- ACTIVITY -
Find the string "offered" in the records and copy each line where it occurs.
⁂
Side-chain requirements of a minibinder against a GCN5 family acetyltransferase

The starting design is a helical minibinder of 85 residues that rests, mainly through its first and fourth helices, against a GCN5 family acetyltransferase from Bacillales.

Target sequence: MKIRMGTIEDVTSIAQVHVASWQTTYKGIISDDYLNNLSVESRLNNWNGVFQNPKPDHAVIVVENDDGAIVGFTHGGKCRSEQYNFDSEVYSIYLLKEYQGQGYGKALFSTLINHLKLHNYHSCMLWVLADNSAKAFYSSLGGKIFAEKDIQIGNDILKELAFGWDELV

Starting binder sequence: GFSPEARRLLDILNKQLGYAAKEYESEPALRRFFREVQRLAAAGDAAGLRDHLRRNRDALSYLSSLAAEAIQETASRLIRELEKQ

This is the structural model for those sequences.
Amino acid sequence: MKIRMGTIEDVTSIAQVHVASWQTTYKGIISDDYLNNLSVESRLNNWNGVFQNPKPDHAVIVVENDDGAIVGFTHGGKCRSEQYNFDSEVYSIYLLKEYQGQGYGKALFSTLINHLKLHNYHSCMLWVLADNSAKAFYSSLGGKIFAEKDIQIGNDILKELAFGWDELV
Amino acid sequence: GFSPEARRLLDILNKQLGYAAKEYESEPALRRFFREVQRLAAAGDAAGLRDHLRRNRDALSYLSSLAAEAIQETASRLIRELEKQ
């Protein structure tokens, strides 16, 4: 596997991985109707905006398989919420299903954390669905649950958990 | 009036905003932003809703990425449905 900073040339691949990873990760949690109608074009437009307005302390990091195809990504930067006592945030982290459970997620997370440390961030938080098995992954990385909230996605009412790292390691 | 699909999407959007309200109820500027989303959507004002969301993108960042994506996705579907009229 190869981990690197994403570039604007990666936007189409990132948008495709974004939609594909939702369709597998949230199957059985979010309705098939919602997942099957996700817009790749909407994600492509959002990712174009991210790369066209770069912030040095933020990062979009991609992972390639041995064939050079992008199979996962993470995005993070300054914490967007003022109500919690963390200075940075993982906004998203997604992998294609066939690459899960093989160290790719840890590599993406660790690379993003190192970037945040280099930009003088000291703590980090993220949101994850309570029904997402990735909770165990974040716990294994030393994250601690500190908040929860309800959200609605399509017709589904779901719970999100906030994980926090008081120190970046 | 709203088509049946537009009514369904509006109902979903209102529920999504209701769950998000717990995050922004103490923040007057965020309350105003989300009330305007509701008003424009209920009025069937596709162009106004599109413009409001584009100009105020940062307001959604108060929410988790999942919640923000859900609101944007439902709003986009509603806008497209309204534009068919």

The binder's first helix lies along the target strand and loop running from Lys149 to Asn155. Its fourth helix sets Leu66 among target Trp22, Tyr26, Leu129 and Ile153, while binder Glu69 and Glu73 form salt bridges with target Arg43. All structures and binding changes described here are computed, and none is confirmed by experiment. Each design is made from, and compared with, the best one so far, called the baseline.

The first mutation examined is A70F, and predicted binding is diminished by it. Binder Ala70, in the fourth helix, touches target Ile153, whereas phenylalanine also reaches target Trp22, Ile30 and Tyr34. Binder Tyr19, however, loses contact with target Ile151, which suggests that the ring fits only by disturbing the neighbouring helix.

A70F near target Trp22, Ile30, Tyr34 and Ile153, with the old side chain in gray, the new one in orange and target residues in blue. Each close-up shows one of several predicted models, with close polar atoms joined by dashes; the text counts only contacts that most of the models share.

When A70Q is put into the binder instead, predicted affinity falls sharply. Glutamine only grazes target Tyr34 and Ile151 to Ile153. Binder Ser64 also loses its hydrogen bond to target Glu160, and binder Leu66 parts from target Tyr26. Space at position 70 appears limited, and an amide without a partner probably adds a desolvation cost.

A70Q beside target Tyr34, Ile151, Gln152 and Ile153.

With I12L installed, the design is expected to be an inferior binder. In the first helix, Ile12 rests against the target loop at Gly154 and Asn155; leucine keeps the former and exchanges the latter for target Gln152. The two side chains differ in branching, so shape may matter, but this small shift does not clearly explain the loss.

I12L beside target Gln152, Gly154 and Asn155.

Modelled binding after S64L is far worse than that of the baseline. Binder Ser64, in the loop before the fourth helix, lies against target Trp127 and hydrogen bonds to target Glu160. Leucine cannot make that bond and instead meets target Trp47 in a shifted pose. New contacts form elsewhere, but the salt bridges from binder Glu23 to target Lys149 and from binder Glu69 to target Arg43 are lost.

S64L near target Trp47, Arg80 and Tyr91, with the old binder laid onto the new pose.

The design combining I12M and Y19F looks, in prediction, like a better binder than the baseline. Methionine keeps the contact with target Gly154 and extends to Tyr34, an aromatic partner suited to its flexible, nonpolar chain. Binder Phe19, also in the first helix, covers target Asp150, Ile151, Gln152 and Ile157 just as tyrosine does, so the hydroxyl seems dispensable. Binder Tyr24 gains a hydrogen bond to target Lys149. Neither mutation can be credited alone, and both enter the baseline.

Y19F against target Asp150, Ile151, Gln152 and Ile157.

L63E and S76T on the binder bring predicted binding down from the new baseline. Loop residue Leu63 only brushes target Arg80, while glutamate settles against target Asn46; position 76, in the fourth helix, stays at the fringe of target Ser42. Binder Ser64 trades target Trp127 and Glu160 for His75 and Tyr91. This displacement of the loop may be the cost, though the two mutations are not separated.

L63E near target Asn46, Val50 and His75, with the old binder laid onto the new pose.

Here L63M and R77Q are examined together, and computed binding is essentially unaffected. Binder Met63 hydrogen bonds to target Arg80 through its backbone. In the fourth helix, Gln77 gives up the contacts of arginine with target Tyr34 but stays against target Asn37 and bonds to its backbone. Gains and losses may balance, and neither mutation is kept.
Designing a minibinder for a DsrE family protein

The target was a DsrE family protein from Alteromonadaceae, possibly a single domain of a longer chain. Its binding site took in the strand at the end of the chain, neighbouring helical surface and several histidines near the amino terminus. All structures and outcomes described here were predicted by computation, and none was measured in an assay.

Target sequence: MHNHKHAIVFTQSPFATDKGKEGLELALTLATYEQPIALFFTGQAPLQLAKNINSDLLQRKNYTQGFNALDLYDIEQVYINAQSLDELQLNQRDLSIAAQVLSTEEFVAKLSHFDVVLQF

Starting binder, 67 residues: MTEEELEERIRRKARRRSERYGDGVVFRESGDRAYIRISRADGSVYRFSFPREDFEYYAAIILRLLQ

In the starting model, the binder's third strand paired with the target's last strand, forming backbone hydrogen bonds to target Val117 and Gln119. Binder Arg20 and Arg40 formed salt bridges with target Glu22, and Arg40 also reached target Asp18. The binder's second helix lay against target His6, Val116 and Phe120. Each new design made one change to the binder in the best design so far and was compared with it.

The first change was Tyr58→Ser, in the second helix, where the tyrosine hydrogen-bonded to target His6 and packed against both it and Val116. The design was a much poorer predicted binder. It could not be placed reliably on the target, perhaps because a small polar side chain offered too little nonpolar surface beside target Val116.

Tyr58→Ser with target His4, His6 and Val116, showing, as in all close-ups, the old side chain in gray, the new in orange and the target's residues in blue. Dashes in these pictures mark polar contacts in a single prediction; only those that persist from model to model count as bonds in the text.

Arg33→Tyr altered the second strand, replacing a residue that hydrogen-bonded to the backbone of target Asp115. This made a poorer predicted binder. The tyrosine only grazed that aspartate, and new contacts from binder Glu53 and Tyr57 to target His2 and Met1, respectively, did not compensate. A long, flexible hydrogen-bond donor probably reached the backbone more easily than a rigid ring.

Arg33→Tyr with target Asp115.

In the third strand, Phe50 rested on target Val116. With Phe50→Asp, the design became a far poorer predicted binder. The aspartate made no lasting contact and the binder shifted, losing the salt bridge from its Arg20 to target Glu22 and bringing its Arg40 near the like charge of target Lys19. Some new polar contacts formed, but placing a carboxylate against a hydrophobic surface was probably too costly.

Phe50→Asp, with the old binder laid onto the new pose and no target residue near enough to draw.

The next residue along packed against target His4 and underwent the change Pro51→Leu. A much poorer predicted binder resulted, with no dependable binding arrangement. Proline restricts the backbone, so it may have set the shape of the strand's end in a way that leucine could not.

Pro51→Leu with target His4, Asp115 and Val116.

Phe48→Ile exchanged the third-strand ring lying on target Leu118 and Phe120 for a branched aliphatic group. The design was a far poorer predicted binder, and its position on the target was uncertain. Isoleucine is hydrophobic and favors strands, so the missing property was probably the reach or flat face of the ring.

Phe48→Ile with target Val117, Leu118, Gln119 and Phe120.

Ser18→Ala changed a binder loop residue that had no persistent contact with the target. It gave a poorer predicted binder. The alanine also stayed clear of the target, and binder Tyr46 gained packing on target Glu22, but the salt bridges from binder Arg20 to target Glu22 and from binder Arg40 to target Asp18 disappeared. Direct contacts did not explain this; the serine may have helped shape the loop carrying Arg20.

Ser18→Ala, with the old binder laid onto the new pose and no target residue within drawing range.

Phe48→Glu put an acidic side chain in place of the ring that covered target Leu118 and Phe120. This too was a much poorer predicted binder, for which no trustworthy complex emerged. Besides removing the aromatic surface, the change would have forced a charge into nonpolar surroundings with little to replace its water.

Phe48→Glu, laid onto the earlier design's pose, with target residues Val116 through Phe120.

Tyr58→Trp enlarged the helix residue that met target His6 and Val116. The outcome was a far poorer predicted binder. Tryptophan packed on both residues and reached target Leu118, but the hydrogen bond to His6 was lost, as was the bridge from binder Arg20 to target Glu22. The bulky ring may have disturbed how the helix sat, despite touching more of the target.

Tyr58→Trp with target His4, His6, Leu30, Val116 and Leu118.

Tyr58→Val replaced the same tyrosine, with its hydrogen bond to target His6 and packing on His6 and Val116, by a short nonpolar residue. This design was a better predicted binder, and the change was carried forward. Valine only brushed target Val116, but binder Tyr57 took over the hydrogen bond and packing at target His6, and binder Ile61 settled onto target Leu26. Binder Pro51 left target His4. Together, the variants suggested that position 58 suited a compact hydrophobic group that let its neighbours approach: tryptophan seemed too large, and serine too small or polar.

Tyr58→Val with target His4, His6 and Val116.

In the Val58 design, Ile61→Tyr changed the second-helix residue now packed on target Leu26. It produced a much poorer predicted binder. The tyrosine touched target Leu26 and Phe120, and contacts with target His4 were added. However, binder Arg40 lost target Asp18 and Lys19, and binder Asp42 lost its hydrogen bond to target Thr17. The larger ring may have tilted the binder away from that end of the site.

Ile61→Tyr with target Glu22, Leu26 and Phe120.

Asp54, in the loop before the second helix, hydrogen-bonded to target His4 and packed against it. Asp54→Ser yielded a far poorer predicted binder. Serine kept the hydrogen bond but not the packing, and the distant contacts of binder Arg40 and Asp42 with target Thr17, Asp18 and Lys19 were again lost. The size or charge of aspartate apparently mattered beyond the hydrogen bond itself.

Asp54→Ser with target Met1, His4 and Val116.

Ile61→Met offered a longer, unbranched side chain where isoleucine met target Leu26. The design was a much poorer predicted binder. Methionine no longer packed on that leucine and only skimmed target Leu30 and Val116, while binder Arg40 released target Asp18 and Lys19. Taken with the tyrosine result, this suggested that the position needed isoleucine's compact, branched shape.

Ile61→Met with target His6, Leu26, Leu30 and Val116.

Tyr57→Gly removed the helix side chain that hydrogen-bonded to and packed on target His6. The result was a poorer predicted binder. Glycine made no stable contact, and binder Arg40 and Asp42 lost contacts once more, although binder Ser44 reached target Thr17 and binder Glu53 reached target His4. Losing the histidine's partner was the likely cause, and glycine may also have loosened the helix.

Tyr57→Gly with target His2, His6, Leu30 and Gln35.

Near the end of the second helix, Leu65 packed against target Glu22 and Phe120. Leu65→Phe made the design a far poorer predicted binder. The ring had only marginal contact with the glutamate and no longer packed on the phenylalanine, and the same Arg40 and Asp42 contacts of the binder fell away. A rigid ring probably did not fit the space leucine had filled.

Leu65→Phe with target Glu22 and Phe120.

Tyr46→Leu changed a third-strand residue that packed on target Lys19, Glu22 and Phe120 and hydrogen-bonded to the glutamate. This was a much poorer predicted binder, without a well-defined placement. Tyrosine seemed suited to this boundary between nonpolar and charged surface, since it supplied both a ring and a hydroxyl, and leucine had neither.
⁂
- ANSWER SECTION -
The first change was Tyr58→Ser, in the second helix, where the tyrosine hydrogen-bonded to target His6 and packed against both it and Val116. The design was a much poorer predicted binder. It could not be placed reliably on the target, perhaps because a small polar side chain offered too little nonpolar surface beside target Val116.
Ile61→Met offered a longer, unbranched side chain where isoleucine met target Leu26. The design was a much poorer predicted binder. Methionine no longer packed on that leucine and only skimmed target Leu30 and Val116, while binder Arg40 released target Asp18 and Lys19. Taken with the tyrosine result, this suggested that the position needed isoleucine's compact, branched shape.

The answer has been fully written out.